▶ STUDY MATERIAL
* * *
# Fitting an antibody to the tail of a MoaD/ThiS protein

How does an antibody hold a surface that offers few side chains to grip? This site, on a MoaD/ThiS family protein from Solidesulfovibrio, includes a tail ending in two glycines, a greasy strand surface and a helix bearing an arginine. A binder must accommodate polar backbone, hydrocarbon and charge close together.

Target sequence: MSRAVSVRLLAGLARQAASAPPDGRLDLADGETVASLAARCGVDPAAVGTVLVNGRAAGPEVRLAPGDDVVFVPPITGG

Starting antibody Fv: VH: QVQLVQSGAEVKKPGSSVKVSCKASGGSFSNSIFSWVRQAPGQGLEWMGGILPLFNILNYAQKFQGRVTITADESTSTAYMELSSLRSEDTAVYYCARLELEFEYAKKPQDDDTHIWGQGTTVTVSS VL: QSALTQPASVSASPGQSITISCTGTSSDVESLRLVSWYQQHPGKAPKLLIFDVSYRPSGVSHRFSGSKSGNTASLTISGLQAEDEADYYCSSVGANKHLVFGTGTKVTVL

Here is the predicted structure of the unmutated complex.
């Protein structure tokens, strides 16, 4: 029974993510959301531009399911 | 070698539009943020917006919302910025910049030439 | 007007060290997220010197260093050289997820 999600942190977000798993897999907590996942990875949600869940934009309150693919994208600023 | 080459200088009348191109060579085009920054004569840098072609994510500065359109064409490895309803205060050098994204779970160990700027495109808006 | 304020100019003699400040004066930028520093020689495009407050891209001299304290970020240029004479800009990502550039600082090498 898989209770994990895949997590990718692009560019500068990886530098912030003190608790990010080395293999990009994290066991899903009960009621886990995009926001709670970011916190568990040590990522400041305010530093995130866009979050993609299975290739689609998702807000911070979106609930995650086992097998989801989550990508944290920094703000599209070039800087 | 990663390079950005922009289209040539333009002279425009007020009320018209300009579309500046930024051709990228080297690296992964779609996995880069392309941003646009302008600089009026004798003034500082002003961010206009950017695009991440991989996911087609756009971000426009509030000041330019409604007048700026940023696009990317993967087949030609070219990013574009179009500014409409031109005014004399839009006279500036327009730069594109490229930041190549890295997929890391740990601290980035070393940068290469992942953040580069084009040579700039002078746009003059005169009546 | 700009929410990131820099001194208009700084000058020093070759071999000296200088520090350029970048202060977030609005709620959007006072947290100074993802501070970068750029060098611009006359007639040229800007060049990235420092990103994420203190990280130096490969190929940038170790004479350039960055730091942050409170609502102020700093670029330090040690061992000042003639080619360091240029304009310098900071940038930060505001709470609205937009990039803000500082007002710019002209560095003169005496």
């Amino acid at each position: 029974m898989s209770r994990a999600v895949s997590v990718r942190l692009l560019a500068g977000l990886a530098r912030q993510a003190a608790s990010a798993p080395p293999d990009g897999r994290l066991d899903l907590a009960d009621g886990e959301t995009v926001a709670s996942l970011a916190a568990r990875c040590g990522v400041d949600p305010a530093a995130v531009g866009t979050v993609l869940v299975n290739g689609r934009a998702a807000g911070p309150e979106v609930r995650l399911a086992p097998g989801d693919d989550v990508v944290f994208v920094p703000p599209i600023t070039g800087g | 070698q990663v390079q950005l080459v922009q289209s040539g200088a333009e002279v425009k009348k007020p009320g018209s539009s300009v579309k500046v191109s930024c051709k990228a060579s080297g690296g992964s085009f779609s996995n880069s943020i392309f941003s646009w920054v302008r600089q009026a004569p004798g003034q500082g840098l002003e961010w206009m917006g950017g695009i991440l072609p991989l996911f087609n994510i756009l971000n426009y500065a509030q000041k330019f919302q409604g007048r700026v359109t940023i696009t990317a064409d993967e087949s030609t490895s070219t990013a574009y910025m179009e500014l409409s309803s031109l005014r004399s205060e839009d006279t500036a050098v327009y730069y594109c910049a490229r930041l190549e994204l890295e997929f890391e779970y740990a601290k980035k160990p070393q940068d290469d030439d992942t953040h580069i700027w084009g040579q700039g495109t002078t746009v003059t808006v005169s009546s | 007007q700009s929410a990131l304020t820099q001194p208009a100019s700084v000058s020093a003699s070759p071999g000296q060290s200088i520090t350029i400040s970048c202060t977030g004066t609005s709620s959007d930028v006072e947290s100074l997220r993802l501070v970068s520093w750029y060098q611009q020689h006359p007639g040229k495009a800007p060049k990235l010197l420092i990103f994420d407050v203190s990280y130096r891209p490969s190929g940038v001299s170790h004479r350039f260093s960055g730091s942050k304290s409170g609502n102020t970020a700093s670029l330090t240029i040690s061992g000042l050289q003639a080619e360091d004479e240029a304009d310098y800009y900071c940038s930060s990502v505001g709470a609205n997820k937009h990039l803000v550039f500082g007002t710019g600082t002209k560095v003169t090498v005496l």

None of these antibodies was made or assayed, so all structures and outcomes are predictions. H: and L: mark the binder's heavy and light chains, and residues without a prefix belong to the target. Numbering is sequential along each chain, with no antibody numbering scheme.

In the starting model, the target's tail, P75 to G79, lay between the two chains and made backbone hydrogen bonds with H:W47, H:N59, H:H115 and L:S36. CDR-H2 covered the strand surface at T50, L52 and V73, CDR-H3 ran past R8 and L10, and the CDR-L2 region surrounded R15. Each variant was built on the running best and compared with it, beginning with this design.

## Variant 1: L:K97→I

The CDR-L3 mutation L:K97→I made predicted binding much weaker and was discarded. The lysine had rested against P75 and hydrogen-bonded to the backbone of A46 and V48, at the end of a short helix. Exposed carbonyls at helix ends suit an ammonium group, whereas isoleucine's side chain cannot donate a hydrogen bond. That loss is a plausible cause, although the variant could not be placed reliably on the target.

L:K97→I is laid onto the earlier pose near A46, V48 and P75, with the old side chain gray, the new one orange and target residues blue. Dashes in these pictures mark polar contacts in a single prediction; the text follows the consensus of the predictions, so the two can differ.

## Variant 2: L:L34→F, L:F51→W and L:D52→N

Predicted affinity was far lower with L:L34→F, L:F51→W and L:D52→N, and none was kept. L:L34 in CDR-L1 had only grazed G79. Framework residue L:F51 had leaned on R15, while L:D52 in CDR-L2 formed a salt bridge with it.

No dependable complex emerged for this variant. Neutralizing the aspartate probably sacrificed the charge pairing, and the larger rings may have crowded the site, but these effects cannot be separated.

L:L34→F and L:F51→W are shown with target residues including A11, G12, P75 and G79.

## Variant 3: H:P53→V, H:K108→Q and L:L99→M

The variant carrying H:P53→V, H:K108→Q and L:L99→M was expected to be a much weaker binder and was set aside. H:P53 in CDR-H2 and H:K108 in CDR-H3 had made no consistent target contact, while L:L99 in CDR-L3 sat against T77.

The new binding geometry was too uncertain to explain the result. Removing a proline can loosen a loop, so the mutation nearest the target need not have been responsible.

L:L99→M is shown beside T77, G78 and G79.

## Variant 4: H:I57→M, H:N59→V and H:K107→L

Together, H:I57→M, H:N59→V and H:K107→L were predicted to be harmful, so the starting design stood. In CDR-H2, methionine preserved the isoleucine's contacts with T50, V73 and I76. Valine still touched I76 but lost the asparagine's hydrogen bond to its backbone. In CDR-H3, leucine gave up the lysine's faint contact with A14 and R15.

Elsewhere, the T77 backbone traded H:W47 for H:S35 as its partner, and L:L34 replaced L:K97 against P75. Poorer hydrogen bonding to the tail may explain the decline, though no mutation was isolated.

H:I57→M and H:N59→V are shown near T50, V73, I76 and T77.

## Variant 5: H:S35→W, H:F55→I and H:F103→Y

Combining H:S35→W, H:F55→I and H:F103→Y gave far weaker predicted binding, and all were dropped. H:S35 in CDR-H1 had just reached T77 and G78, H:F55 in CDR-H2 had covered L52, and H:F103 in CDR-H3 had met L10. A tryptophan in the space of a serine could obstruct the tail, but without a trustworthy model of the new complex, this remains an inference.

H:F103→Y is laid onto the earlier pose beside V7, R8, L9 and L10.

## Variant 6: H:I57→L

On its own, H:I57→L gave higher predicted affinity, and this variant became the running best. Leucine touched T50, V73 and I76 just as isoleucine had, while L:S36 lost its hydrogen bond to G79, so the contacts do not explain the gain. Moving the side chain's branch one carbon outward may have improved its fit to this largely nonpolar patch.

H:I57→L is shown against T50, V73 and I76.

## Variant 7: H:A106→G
* * *
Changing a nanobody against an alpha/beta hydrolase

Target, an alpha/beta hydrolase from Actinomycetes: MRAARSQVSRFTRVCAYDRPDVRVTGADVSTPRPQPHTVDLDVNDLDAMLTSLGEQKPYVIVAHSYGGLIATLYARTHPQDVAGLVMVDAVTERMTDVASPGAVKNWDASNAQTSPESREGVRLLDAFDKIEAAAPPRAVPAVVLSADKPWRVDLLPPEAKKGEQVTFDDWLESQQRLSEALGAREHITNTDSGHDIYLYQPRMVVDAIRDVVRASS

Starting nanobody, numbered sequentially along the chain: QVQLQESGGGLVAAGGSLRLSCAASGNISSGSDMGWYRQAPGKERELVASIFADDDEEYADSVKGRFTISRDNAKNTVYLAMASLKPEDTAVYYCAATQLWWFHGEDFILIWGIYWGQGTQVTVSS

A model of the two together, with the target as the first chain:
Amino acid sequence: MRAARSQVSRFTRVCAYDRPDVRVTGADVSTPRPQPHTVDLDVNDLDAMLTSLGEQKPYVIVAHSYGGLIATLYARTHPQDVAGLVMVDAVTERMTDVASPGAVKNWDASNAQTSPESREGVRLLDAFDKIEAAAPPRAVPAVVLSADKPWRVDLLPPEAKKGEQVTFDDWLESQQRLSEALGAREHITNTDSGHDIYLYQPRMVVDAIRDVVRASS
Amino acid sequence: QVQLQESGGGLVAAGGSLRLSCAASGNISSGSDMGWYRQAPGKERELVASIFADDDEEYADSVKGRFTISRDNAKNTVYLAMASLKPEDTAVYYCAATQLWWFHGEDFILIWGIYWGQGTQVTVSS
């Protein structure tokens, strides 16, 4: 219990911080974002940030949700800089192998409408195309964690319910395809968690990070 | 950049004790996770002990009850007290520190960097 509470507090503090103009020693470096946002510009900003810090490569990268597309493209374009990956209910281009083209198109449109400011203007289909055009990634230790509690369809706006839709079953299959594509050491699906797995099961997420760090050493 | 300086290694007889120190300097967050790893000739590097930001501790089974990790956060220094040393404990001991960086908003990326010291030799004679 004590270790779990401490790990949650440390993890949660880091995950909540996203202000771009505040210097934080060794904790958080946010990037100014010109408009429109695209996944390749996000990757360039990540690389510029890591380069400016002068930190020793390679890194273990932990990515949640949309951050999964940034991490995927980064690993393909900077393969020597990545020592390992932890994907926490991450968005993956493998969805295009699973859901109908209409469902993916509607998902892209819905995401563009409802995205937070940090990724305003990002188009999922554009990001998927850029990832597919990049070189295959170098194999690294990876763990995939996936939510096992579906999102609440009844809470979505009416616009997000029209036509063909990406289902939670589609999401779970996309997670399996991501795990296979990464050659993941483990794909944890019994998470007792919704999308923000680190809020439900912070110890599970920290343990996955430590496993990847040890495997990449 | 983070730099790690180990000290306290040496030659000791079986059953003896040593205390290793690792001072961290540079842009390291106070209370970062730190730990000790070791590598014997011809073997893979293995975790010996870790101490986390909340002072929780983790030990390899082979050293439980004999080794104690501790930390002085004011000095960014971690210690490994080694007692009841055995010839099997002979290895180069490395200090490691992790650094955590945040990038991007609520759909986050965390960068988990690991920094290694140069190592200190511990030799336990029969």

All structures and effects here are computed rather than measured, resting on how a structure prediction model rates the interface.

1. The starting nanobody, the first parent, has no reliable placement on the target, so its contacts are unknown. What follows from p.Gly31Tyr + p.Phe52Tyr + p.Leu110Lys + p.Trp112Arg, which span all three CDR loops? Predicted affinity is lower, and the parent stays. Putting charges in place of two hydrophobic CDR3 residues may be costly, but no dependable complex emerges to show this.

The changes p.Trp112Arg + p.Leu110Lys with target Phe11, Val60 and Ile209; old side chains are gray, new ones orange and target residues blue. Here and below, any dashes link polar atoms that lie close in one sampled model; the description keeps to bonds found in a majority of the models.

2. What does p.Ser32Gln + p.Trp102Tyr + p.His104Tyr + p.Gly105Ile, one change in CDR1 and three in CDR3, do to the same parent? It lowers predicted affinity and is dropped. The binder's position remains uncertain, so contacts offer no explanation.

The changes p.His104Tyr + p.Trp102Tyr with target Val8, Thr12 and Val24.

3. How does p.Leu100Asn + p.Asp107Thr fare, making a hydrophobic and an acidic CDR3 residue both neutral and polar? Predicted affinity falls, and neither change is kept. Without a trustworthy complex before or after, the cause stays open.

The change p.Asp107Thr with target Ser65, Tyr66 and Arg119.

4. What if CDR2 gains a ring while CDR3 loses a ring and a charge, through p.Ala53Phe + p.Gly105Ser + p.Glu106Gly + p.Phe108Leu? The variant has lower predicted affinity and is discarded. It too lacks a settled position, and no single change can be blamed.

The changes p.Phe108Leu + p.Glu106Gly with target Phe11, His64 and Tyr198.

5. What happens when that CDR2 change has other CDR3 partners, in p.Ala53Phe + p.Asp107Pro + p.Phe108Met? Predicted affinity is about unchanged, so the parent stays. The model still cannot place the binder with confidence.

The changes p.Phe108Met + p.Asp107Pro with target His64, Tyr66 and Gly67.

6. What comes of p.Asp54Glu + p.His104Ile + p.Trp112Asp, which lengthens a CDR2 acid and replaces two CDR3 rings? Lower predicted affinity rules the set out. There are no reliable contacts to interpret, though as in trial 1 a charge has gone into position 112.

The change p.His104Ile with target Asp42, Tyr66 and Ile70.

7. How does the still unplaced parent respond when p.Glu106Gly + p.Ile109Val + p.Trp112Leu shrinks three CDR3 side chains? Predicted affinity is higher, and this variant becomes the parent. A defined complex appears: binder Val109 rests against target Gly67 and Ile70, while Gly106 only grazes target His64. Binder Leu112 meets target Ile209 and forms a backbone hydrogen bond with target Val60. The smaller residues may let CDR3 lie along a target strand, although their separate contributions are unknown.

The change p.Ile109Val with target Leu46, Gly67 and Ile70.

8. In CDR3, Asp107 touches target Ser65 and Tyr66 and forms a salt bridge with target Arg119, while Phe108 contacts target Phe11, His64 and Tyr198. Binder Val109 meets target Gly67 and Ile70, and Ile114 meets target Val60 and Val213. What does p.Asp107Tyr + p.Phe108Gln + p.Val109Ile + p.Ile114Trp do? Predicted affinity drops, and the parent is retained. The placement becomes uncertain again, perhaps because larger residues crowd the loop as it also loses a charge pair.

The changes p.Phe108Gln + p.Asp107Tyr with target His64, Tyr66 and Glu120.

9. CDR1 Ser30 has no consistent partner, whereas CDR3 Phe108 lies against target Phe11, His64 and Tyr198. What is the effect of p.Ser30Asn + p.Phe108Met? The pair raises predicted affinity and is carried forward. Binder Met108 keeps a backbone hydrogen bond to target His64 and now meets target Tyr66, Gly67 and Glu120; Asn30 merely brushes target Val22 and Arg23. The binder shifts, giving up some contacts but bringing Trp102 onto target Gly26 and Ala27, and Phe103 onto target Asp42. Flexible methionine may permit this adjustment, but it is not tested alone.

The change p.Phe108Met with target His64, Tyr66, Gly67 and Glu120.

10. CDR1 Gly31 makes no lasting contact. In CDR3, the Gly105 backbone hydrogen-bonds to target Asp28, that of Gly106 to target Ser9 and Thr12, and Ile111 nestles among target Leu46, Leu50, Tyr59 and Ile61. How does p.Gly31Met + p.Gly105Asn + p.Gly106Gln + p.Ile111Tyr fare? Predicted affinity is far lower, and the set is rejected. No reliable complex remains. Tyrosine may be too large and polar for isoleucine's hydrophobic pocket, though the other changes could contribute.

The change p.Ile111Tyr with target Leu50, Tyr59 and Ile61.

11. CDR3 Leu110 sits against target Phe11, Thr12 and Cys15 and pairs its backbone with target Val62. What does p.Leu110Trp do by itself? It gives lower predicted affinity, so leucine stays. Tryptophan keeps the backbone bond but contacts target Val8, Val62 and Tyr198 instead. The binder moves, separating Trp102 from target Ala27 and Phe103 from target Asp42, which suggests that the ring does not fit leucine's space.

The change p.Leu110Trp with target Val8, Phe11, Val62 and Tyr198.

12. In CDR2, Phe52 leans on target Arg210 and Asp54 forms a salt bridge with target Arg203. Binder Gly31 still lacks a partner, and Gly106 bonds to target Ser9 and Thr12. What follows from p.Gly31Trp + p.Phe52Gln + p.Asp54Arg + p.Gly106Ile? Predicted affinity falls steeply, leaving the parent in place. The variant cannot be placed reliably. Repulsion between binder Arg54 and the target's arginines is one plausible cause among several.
* * *
▶ EXERCISE OBJECTIVE
Copy out, exactly and alone, the lines of the entries above between the ones holding "No dependable complex emerged" and "## Variant 5: H:S35→W, H:F55→I and H:F103→Y", inclusive.

▶ RESPONSE TO THIS TASK
No dependable complex emerged for this variant. Neutralizing the aspartate probably sacrificed the charge pairing, and the larger rings may have crowded the site, but these effects cannot be separated.

L:L34→F and L:F51→W are shown with target residues including A11, G12, P75 and G79.

## Variant 3: H:P53→V, H:K108→Q and L:L99→M

The variant carrying H:P53→V, H:K108→Q and L:L99→M was expected to be a much weaker binder and was set aside. H:P53 in CDR-H2 and H:K108 in CDR-H3 had made no consistent target contact, while L:L99 in CDR-L3 sat against T77.

The new binding geometry was too uncertain to explain the result. Removing a proline can loosen a loop, so the mutation nearest the target need not have been responsible.

L:L99→M is shown beside T77, G78 and G79.

## Variant 4: H:I57→M, H:N59→V and H:K107→L

Together, H:I57→M, H:N59→V and H:K107→L were predicted to be harmful, so the starting design stood. In CDR-H2, methionine preserved the isoleucine's contacts with T50, V73 and I76. Valine still touched I76 but lost the asparagine's hydrogen bond to its backbone. In CDR-H3, leucine gave up the lysine's faint contact with A14 and R15.

Elsewhere, the T77 backbone traded H:W47 for H:S35 as its partner, and L:L34 replaced L:K97 against P75. Poorer hydrogen bonding to the tail may explain the decline, though no mutation was isolated.

H:I57→M and H:N59→V are shown near T50, V73, I76 and T77.

## Variant 5: H:S35→W, H:F55→I and H:F103→Y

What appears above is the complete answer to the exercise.